- _PROBLEM_: Work through the listing below and give again exactly the lines from the one with "Yes, modelled binding" to the one with "## Trial 6: D26E", both ends included. All other lines and all pictures stay out.
##############################
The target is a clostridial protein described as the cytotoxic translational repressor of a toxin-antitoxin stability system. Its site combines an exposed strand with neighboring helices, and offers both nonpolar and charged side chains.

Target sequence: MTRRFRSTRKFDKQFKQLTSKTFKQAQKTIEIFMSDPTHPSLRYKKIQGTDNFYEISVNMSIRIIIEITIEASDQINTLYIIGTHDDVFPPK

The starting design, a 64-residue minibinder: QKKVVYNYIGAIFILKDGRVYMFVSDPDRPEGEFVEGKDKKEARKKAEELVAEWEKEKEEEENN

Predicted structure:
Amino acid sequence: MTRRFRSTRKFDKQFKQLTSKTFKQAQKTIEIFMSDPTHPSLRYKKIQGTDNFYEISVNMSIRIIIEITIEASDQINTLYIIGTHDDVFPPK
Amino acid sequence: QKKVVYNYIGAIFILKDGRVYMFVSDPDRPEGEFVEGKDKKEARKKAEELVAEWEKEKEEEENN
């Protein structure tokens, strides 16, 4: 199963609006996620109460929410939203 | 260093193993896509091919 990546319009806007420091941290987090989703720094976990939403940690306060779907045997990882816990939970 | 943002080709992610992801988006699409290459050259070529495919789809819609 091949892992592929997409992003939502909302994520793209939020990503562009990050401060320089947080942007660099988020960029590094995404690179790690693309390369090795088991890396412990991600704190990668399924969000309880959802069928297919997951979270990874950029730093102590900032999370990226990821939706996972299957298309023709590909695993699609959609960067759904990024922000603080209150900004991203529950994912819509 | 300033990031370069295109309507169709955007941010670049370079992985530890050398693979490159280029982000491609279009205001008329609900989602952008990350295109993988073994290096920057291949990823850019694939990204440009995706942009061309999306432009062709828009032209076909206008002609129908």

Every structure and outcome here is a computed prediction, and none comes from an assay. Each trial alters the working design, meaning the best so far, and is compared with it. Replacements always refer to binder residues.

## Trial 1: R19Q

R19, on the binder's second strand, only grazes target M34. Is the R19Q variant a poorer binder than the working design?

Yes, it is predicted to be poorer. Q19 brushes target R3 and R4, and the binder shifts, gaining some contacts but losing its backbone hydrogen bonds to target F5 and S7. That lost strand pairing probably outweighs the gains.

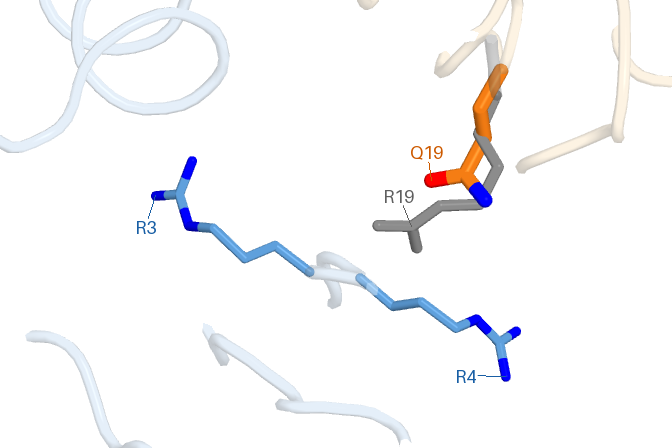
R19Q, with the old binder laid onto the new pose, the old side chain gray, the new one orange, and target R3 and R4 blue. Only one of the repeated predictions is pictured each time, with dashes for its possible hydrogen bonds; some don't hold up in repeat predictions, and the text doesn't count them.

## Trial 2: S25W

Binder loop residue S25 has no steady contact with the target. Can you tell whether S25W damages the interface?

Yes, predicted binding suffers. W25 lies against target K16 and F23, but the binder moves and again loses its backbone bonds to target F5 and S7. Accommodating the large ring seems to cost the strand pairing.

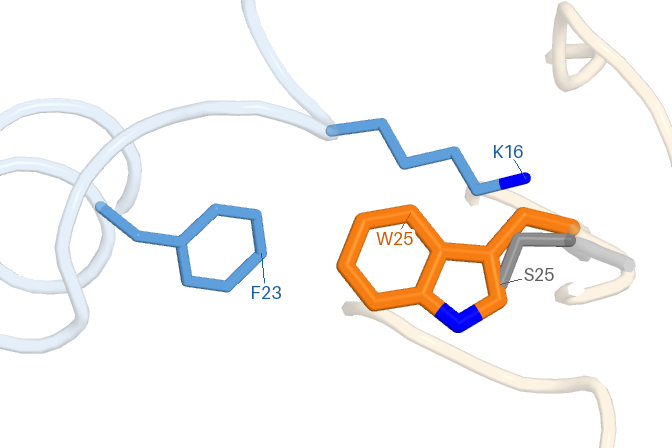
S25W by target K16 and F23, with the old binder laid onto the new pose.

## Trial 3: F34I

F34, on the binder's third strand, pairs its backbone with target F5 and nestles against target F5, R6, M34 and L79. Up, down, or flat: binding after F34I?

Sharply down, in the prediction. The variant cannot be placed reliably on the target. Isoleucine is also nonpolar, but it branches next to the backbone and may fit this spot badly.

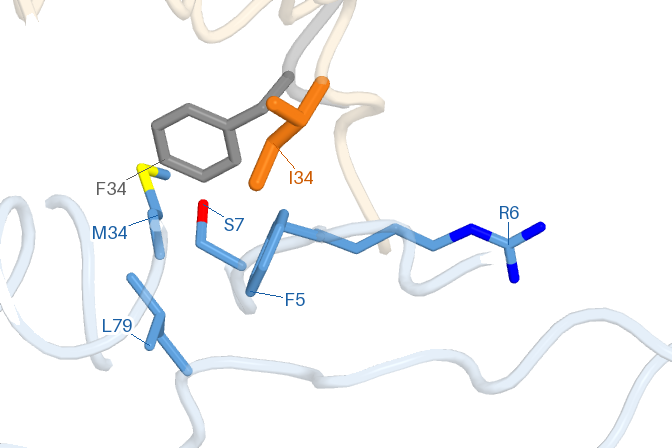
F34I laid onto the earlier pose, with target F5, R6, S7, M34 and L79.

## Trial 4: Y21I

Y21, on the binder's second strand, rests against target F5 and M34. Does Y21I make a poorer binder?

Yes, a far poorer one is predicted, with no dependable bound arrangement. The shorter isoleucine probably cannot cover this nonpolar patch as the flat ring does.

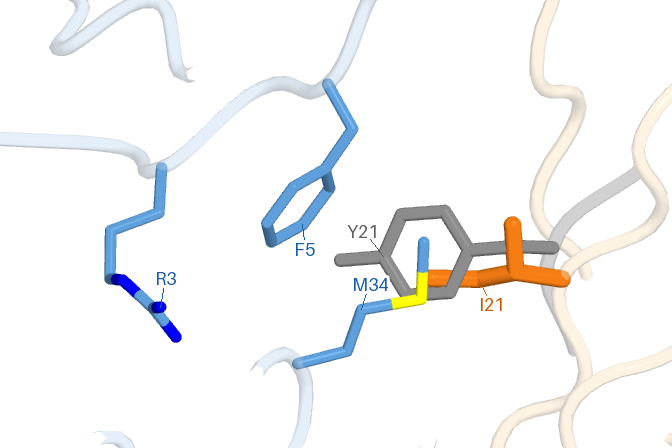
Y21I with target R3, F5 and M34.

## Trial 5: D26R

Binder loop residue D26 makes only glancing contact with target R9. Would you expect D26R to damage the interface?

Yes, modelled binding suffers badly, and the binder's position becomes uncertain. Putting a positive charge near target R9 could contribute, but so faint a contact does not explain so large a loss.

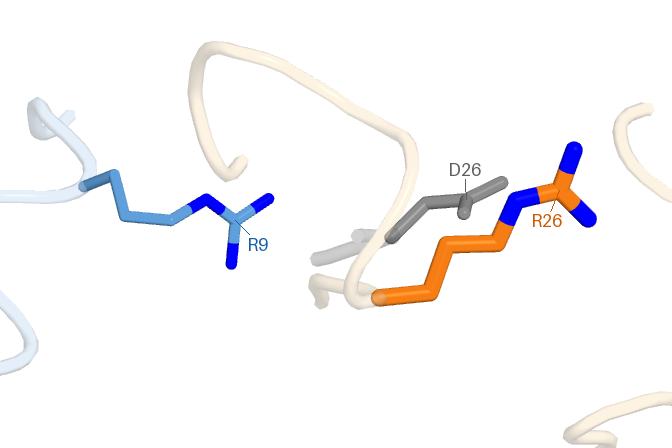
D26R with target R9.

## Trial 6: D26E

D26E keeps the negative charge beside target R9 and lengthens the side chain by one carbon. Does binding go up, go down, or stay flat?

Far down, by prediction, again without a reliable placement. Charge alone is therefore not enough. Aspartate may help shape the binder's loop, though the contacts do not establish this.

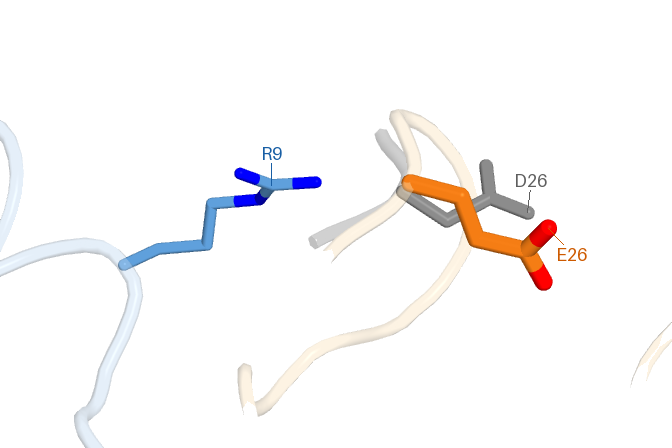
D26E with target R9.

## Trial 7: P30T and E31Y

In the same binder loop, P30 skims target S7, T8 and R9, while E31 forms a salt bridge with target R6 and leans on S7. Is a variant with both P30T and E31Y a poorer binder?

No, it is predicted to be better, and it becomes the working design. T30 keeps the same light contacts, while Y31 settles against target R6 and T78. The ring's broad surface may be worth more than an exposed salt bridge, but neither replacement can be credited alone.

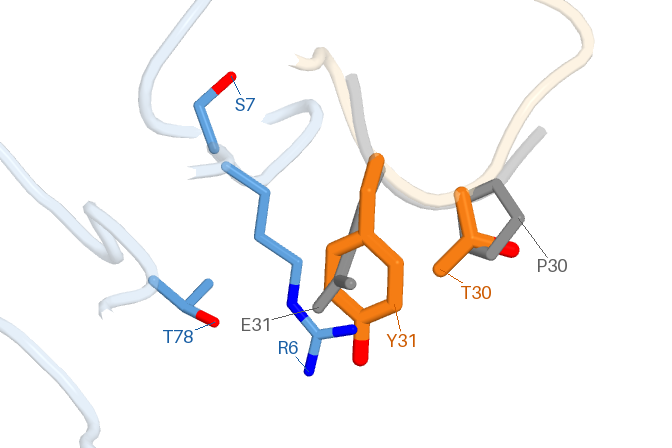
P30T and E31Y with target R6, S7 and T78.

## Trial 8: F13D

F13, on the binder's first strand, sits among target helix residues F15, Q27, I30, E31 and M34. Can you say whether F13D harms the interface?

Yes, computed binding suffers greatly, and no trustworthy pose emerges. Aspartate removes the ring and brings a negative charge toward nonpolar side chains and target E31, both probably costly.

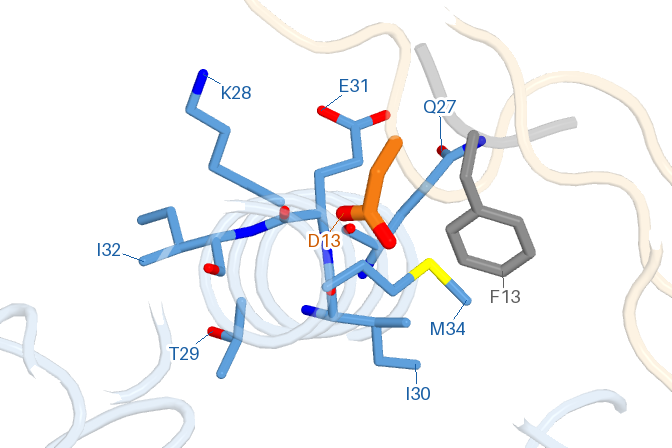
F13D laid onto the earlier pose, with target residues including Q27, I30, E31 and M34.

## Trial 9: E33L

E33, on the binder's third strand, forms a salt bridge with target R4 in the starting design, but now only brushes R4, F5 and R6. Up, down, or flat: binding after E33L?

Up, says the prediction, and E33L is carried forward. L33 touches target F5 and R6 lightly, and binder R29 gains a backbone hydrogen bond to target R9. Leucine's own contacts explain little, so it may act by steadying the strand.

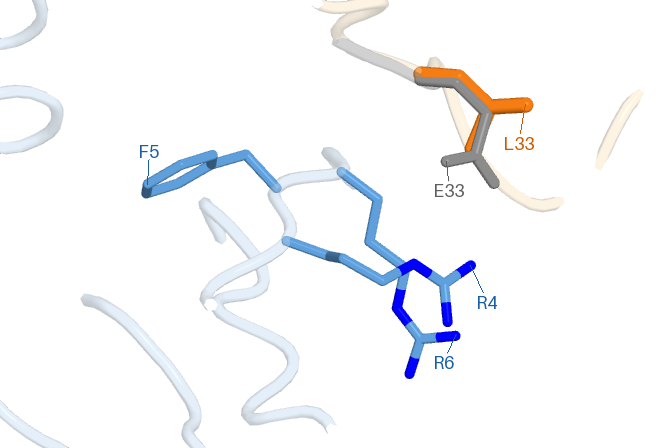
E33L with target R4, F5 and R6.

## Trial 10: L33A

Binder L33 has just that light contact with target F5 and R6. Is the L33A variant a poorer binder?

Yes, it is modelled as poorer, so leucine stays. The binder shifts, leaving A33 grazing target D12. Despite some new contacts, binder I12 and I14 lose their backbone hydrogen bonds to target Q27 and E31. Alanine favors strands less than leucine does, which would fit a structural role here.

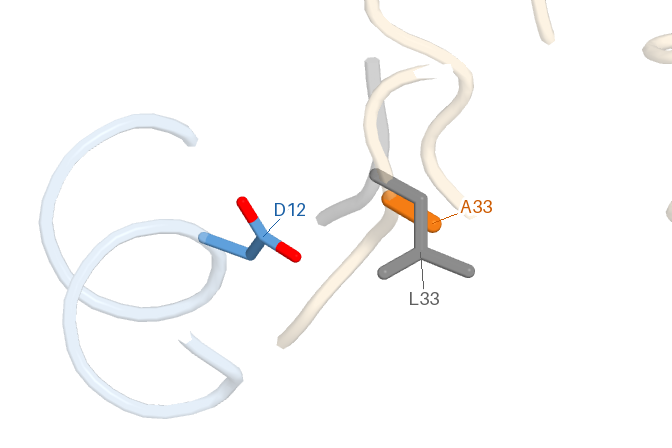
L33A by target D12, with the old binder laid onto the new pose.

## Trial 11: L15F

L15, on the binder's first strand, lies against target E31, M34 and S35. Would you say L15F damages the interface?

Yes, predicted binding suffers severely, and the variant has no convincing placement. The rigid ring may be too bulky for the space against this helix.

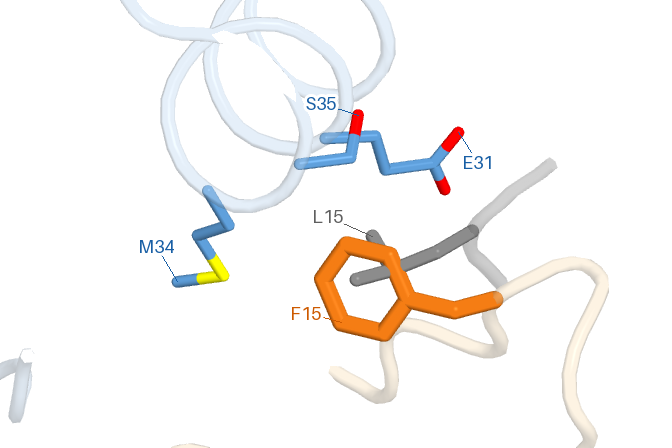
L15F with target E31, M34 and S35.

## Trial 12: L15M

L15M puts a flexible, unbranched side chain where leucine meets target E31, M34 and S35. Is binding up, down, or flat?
##############################
- _ANSWER AREA_:
Yes, modelled binding suffers badly, and the binder's position becomes uncertain. Putting a positive charge near target R9 could contribute, but so faint a contact does not explain so large a loss.

D26R with target R9.

## Trial 6: D26E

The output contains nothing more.